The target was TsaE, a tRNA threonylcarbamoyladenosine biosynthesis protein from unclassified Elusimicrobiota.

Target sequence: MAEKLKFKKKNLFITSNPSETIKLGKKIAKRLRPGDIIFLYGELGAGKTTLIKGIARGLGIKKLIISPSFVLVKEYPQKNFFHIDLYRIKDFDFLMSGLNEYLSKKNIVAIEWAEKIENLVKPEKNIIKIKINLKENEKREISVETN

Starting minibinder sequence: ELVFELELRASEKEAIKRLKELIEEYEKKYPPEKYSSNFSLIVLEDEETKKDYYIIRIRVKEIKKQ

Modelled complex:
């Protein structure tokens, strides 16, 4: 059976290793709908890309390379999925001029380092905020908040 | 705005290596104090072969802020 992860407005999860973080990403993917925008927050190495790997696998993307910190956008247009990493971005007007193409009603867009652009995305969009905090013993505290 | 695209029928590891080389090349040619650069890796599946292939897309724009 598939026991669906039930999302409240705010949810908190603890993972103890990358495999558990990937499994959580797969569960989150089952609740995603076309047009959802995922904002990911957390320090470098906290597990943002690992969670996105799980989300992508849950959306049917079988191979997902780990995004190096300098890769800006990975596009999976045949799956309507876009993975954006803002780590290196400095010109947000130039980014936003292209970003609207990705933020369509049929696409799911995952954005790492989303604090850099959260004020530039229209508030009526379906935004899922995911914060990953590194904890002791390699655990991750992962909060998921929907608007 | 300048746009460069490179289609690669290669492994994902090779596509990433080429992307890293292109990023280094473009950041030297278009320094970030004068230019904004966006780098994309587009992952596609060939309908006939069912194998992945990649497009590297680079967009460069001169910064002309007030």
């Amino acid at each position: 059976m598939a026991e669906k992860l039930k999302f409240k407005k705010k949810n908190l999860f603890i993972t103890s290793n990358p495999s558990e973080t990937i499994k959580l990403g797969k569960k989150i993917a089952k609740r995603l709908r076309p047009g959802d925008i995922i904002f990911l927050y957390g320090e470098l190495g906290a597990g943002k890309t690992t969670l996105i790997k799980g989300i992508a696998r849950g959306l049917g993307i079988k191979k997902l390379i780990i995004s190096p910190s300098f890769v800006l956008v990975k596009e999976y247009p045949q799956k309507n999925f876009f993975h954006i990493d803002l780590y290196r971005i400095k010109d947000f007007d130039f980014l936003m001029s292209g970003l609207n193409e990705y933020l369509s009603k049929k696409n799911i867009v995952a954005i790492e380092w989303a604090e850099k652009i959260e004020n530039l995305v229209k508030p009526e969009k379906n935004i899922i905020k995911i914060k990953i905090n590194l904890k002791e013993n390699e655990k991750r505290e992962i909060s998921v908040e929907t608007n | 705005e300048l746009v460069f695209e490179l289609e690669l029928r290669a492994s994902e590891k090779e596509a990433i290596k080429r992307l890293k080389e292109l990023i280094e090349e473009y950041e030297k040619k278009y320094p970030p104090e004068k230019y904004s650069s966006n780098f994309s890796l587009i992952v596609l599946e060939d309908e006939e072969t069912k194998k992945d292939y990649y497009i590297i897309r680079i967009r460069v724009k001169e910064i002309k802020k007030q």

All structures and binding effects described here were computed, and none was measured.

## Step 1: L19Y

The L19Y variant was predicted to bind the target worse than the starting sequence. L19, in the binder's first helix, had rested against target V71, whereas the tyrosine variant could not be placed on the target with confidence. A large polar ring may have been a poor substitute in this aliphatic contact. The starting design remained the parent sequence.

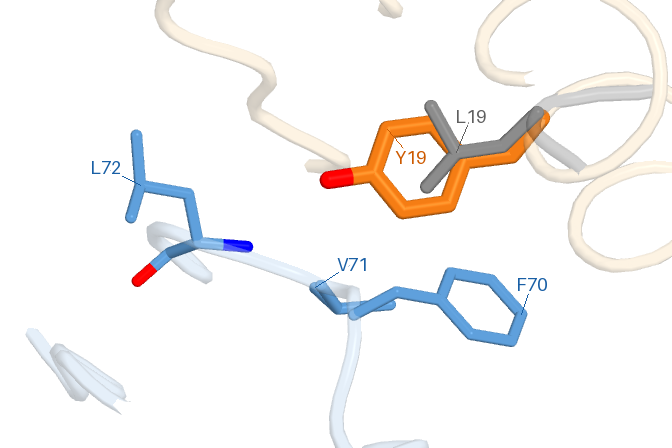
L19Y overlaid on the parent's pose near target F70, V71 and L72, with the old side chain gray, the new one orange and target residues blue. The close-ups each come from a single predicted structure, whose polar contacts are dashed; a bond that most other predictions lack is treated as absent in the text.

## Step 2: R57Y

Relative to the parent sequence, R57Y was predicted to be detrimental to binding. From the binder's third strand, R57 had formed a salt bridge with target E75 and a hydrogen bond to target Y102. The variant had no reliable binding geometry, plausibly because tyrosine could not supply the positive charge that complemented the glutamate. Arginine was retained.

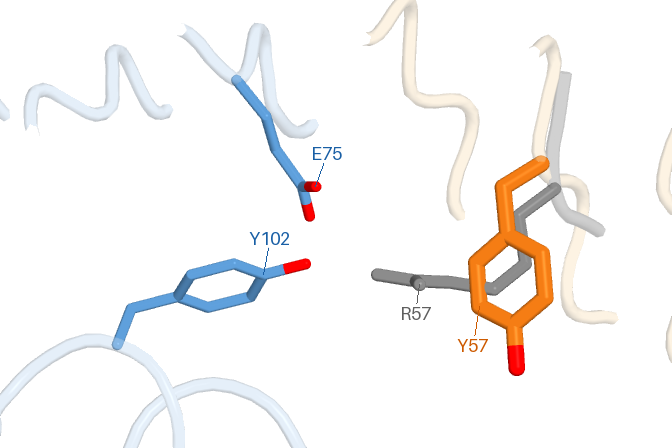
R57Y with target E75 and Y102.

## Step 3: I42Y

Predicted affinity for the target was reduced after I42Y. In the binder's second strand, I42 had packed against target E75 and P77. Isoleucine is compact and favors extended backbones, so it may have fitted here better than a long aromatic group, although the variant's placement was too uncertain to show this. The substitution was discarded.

*-*-*

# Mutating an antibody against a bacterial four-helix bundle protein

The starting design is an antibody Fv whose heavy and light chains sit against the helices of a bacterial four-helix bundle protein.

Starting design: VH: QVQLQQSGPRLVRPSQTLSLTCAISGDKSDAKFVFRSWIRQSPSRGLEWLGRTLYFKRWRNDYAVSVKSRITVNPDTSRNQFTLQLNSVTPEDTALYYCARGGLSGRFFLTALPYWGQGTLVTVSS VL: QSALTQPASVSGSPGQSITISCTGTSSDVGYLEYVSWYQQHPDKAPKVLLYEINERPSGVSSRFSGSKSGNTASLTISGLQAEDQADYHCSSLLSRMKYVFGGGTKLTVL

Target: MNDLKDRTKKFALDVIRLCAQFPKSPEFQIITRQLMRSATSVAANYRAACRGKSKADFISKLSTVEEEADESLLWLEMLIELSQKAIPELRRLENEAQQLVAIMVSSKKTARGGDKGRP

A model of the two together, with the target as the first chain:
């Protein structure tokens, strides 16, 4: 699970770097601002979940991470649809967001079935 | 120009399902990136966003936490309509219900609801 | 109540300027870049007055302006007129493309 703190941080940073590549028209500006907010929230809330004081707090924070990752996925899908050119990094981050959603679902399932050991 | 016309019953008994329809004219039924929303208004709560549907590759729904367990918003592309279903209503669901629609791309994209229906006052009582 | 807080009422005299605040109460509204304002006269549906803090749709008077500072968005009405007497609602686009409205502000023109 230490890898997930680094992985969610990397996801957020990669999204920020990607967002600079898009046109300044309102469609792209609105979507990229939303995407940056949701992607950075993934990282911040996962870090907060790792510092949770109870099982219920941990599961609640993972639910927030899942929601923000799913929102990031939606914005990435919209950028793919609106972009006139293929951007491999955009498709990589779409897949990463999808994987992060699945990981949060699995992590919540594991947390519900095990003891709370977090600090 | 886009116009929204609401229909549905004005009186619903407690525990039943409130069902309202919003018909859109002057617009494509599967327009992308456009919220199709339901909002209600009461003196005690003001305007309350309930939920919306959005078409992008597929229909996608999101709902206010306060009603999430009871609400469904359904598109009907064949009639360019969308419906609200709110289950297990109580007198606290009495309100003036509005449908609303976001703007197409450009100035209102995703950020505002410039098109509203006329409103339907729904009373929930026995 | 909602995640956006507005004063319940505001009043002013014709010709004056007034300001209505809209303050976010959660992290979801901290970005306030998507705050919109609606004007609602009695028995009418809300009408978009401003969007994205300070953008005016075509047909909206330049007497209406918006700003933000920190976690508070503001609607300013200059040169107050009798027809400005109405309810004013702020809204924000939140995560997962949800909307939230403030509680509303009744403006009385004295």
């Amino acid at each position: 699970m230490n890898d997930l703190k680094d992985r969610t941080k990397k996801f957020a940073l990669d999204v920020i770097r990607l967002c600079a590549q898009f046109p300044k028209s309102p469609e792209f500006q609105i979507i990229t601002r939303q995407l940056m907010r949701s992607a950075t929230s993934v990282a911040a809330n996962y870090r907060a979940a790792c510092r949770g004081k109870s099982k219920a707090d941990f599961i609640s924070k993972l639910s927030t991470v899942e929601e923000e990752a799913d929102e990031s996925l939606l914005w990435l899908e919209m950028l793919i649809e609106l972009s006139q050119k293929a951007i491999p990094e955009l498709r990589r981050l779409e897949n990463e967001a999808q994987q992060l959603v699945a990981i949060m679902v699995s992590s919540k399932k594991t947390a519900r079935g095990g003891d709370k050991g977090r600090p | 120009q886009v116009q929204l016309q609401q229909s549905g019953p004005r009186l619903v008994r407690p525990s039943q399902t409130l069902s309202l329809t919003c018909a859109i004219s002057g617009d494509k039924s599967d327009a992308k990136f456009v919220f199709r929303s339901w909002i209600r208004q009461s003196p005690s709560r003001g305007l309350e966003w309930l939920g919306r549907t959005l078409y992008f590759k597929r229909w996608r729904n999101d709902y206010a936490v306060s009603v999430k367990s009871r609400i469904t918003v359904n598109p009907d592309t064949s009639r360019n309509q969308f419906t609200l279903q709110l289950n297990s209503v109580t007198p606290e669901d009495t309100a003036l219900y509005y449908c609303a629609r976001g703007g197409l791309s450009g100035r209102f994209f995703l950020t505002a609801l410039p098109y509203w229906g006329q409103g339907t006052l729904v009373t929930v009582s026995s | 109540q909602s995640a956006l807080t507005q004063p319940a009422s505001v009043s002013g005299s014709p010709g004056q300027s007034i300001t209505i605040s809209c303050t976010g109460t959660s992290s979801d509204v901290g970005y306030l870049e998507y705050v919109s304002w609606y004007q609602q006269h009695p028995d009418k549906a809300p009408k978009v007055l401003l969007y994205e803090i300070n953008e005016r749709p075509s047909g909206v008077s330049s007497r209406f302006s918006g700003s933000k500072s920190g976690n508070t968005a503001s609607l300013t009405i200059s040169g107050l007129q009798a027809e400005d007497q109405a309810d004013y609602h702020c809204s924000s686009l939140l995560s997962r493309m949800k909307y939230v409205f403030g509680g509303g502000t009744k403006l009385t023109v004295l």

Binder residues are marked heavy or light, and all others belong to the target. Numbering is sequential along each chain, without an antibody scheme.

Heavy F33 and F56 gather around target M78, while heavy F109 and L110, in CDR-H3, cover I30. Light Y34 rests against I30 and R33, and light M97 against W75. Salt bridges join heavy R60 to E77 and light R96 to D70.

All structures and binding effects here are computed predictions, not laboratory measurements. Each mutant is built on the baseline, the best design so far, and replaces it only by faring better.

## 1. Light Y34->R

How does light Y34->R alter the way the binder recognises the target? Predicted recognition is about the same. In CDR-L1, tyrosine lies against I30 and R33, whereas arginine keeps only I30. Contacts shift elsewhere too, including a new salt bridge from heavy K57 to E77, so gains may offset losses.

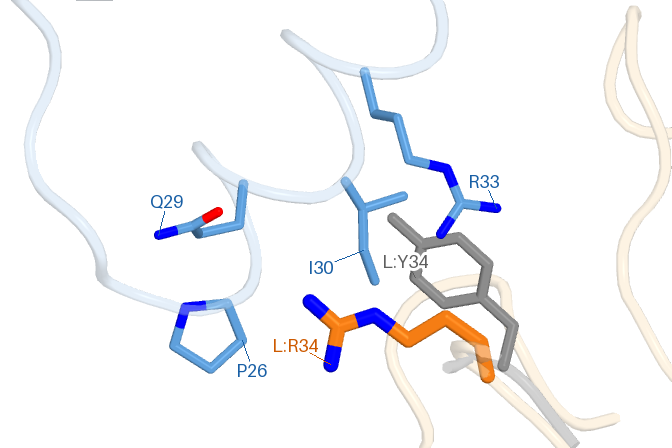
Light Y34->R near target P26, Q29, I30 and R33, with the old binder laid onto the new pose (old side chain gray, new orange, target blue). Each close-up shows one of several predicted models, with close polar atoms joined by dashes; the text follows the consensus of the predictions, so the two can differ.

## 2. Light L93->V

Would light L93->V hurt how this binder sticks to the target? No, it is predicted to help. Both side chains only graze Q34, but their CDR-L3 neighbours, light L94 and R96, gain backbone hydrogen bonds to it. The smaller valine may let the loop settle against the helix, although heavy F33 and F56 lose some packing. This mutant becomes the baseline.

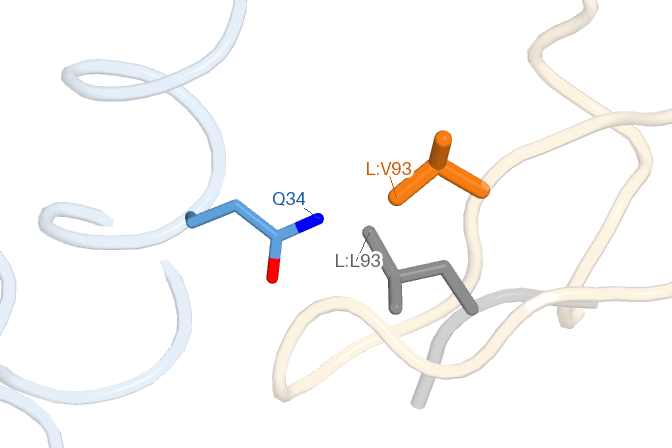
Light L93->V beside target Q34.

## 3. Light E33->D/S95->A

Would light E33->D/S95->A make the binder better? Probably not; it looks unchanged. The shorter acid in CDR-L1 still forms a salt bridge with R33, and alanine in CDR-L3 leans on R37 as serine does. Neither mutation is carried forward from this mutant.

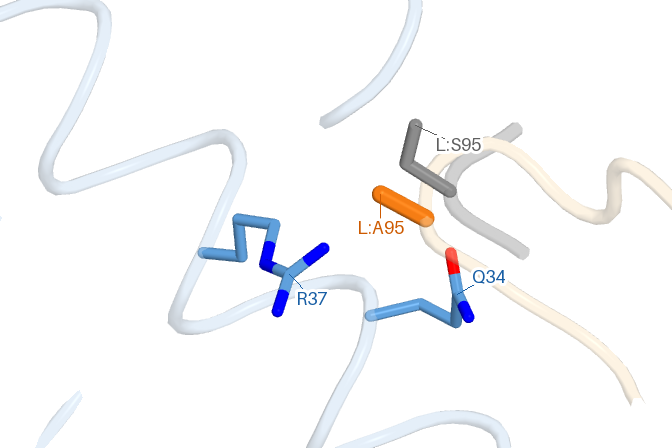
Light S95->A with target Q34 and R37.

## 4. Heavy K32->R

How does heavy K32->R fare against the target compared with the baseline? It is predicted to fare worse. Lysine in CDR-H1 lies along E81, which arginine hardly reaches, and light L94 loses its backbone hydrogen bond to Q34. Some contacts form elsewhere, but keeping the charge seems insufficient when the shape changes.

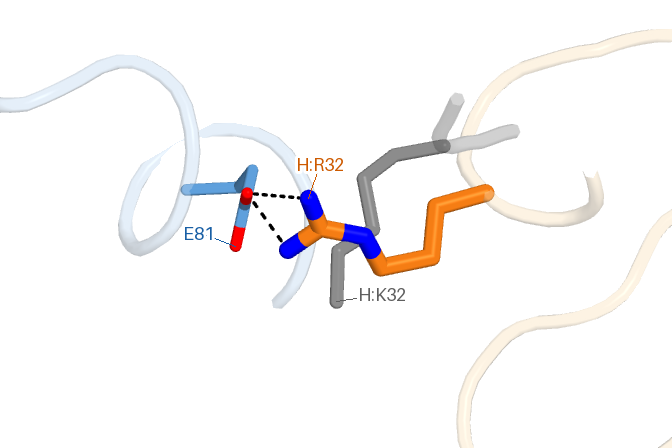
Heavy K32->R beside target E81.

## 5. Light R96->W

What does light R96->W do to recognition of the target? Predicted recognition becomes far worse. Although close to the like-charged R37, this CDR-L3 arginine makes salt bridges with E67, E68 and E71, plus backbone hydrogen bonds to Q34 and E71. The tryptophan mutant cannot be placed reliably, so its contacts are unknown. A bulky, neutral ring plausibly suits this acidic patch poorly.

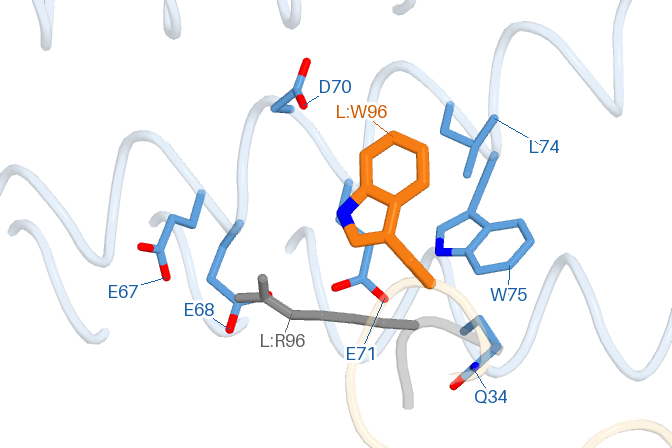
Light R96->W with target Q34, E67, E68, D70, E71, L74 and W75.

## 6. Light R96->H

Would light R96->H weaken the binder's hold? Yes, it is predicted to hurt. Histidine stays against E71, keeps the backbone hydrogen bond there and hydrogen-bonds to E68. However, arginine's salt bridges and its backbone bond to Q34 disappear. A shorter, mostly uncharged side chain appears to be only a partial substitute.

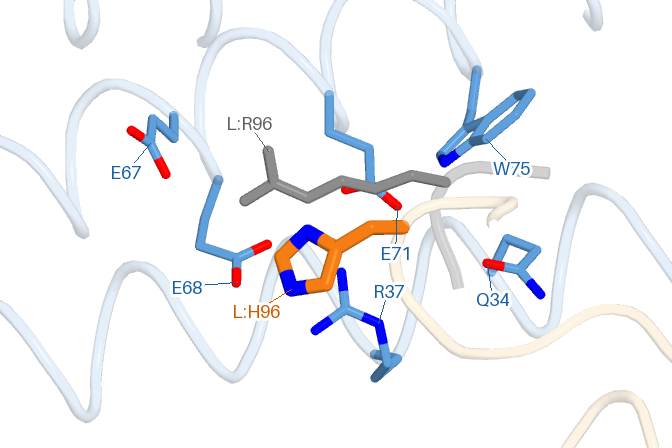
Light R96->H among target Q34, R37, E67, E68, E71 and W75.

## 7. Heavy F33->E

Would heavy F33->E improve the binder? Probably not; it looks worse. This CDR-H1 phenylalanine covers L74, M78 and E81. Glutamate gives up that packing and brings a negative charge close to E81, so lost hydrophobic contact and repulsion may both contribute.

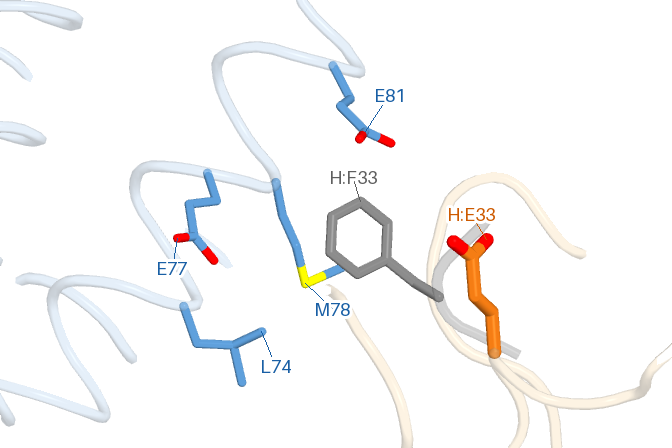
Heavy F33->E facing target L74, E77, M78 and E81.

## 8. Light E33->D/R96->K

*-*-*

WHAT YOU WILL DO:
From the material above, output only the span of lines that starts at the one containing "Light Y34->R near" and finishes at the one containing "## 3. Light E33->D/S95->A", word for word and free of pictures.

RESPONSE:
Light Y34->R near target P26, Q29, I30 and R33, with the old binder laid onto the new pose (old side chain gray, new orange, target blue). Each close-up shows one of several predicted models, with close polar atoms joined by dashes; the text follows the consensus of the predictions, so the two can differ.

## 2. Light L93->V

Would light L93->V hurt how this binder sticks to the target? No, it is predicted to help. Both side chains only graze Q34, but their CDR-L3 neighbours, light L94 and R96, gain backbone hydrogen bonds to it. The smaller valine may let the loop settle against the helix, although heavy F33 and F56 lose some packing. This mutant becomes the baseline.

Light L93->V beside target Q34.

## 3. Light E33->D/S95->A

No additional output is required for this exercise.